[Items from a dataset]
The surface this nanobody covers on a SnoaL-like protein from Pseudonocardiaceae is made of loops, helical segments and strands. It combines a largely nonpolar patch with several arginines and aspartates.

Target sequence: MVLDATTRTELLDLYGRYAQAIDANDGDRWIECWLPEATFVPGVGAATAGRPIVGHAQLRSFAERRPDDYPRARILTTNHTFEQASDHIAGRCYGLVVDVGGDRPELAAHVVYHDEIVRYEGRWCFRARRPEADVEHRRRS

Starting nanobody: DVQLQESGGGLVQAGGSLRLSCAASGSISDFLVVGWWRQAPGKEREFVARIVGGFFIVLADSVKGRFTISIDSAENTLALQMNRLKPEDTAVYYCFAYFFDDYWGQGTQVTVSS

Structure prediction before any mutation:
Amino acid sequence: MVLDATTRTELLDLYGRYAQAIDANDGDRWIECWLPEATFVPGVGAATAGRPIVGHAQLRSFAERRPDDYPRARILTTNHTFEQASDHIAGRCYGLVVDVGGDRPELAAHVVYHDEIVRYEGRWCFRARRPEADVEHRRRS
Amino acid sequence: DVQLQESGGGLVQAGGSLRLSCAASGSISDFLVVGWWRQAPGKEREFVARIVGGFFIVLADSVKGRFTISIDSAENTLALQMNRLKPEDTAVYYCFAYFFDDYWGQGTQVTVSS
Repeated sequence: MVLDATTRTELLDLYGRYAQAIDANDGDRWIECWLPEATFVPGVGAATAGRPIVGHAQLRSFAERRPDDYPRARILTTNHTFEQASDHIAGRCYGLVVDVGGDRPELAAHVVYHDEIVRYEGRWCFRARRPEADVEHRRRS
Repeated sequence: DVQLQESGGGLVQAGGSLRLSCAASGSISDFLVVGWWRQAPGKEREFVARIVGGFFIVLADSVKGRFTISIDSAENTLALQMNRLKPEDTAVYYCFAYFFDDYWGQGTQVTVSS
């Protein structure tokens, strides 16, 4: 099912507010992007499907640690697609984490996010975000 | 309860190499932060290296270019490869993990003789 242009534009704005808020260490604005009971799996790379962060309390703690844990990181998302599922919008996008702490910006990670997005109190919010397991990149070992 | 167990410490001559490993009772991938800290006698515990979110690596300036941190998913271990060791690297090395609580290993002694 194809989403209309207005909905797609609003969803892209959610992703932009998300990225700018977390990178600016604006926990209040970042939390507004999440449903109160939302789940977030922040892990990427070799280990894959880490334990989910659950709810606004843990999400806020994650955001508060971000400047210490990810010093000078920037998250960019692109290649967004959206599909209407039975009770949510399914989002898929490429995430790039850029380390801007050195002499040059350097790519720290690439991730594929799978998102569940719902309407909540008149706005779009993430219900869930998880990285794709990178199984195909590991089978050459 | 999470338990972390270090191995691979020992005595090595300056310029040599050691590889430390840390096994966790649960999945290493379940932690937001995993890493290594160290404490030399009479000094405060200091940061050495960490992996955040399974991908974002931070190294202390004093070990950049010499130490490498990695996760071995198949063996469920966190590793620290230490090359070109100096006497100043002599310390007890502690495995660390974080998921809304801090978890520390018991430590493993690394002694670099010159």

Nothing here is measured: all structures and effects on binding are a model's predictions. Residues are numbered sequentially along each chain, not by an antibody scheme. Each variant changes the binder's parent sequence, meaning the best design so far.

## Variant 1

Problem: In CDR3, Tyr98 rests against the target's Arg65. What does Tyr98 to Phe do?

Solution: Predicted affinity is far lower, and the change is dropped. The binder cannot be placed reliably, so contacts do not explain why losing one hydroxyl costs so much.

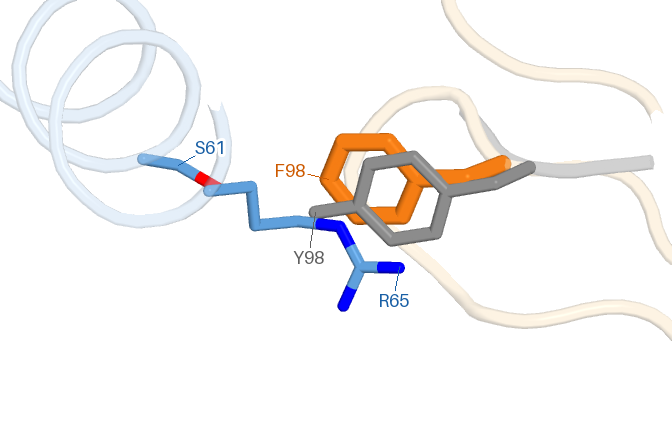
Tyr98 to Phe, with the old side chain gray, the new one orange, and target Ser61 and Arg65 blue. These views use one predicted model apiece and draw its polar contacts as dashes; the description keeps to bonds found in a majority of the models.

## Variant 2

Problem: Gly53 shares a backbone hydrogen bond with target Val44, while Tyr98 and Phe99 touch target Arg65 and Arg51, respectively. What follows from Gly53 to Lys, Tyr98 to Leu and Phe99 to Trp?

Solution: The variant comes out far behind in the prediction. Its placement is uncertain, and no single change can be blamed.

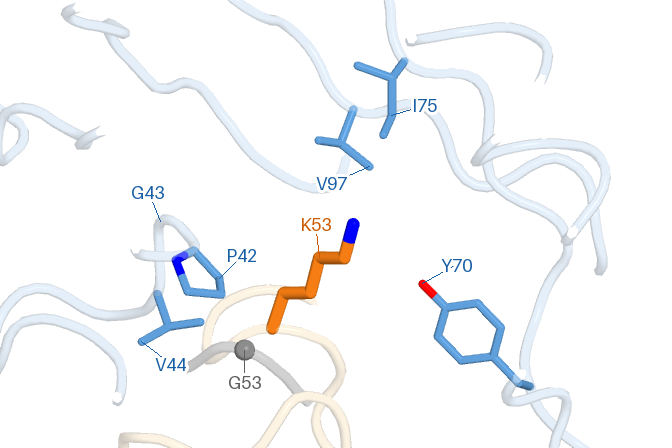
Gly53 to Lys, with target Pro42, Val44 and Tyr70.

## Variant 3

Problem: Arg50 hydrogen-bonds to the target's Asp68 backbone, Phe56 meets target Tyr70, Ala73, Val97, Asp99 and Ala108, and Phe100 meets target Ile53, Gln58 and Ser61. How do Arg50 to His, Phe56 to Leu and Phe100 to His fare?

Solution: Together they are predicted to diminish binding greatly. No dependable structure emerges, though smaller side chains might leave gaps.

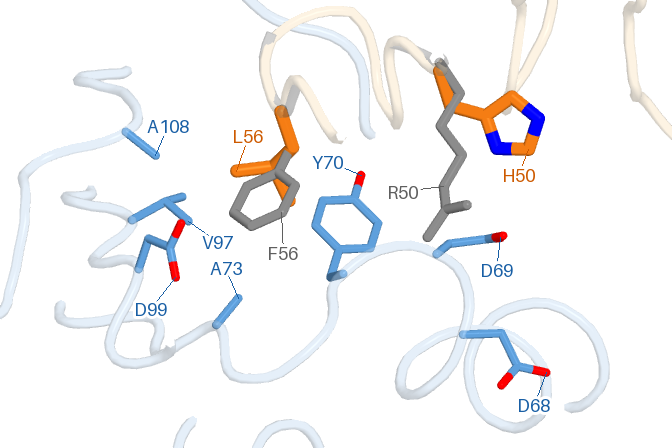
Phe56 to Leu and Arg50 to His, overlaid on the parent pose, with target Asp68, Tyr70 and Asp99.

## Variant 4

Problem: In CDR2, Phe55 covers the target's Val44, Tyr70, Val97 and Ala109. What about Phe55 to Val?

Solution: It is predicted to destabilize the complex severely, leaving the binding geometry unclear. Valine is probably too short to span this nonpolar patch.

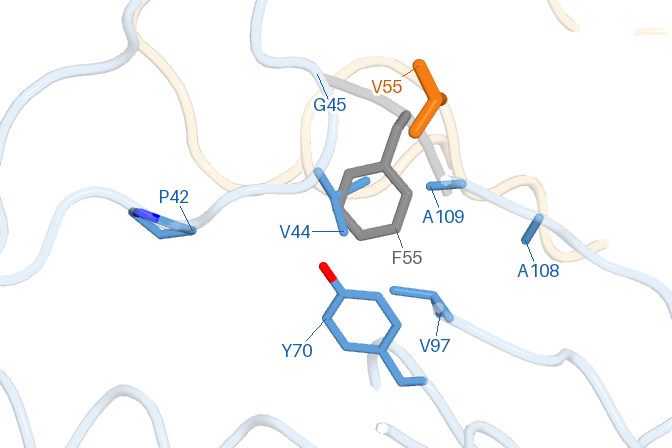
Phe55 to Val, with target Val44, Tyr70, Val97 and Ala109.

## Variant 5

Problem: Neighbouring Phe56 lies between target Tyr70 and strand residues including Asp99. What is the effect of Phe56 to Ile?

## Instructions to follow:
In your copy, please omit the pictures and print every line of the records exactly.

## Output for this task:
The surface this nanobody covers on a SnoaL-like protein from Pseudonocardiaceae is made of loops, helical segments and strands. It combines a largely nonpolar patch with several arginines and aspartates.

Target sequence: MVLDATTRTELLDLYGRYAQAIDANDGDRWIECWLPEATFVPGVGAATAGRPIVGHAQLRSFAERRPDDYPRARILTTNHTFEQASDHIAGRCYGLVVDVGGDRPELAAHVVYHDEIVRYEGRWCFRARRPEADVEHRRRS

Starting nanobody: DVQLQESGGGLVQAGGSLRLSCAASGSISDFLVVGWWRQAPGKEREFVARIVGGFFIVLADSVKGRFTISIDSAENTLALQMNRLKPEDTAVYYCFAYFFDDYWGQGTQVTVSS

Structure prediction before any mutation:
Amino acid sequence: MVLDATTRTELLDLYGRYAQAIDANDGDRWIECWLPEATFVPGVGAATAGRPIVGHAQLRSFAERRPDDYPRARILTTNHTFEQASDHIAGRCYGLVVDVGGDRPELAAHVVYHDEIVRYEGRWCFRARRPEADVEHRRRS
Amino acid sequence: DVQLQESGGGLVQAGGSLRLSCAASGSISDFLVVGWWRQAPGKEREFVARIVGGFFIVLADSVKGRFTISIDSAENTLALQMNRLKPEDTAVYYCFAYFFDDYWGQGTQVTVSS
Repeated sequence: MVLDATTRTELLDLYGRYAQAIDANDGDRWIECWLPEATFVPGVGAATAGRPIVGHAQLRSFAERRPDDYPRARILTTNHTFEQASDHIAGRCYGLVVDVGGDRPELAAHVVYHDEIVRYEGRWCFRARRPEADVEHRRRS
Repeated sequence: DVQLQESGGGLVQAGGSLRLSCAASGSISDFLVVGWWRQAPGKEREFVARIVGGFFIVLADSVKGRFTISIDSAENTLALQMNRLKPEDTAVYYCFAYFFDDYWGQGTQVTVSS
């Protein structure tokens, strides 16, 4: 099912507010992007499907640690697609984490996010975000 | 309860190499932060290296270019490869993990003789 242009534009704005808020260490604005009971799996790379962060309390703690844990990181998302599922919008996008702490910006990670997005109190919010397991990149070992 | 167990410490001559490993009772991938800290006698515990979110690596300036941190998913271990060791690297090395609580290993002694 194809989403209309207005909905797609609003969803892209959610992703932009998300990225700018977390990178600016604006926990209040970042939390507004999440449903109160939302789940977030922040892990990427070799280990894959880490334990989910659950709810606004843990999400806020994650955001508060971000400047210490990810010093000078920037998250960019692109290649967004959206599909209407039975009770949510399914989002898929490429995430790039850029380390801007050195002499040059350097790519720290690439991730594929799978998102569940719902309407909540008149706005779009993430219900869930998880990285794709990178199984195909590991089978050459 | 999470338990972390270090191995691979020992005595090595300056310029040599050691590889430390840390096994966790649960999945290493379940932690937001995993890493290594160290404490030399009479000094405060200091940061050495960490992996955040399974991908974002931070190294202390004093070990950049010499130490490498990695996760071995198949063996469920966190590793620290230490090359070109100096006497100043002599310390007890502690495995660390974080998921809304801090978890520390018991430590493993690394002694670099010159």

Nothing here is measured: all structures and effects on binding are a model's predictions. Residues are numbered sequentially along each chain, not by an antibody scheme. Each variant changes the binder's parent sequence, meaning the best design so far.

## Variant 1

Problem: In CDR3, Tyr98 rests against the target's Arg65. What does Tyr98 to Phe do?

Solution: Predicted affinity is far lower, and the change is dropped. The binder cannot be placed reliably, so contacts do not explain why losing one hydroxyl costs so much.

Tyr98 to Phe, with the old side chain gray, the new one orange, and target Ser61 and Arg65 blue. These views use one predicted model apiece and draw its polar contacts as dashes; the description keeps to bonds found in a majority of the models.

## Variant 2

Problem: Gly53 shares a backbone hydrogen bond with target Val44, while Tyr98 and Phe99 touch target Arg65 and Arg51, respectively. What follows from Gly53 to Lys, Tyr98 to Leu and Phe99 to Trp?

Solution: The variant comes out far behind in the prediction. Its placement is uncertain, and no single change can be blamed.

Gly53 to Lys, with target Pro42, Val44 and Tyr70.

## Variant 3

Problem: Arg50 hydrogen-bonds to the target's Asp68 backbone, Phe56 meets target Tyr70, Ala73, Val97, Asp99 and Ala108, and Phe100 meets target Ile53, Gln58 and Ser61. How do Arg50 to His, Phe56 to Leu and Phe100 to His fare?

Solution: Together they are predicted to diminish binding greatly. No dependable structure emerges, though smaller side chains might leave gaps.

Phe56 to Leu and Arg50 to His, overlaid on the parent pose, with target Asp68, Tyr70 and Asp99.

## Variant 4

Problem: In CDR2, Phe55 covers the target's Val44, Tyr70, Val97 and Ala109. What about Phe55 to Val?

Solution: It is predicted to destabilize the complex severely, leaving the binding geometry unclear. Valine is probably too short to span this nonpolar patch.

Phe55 to Val, with target Val44, Tyr70, Val97 and Ala109.

## Variant 5

Problem: Neighbouring Phe56 lies between target Tyr70 and strand residues including Asp99. What is the effect of Phe56 to Ile?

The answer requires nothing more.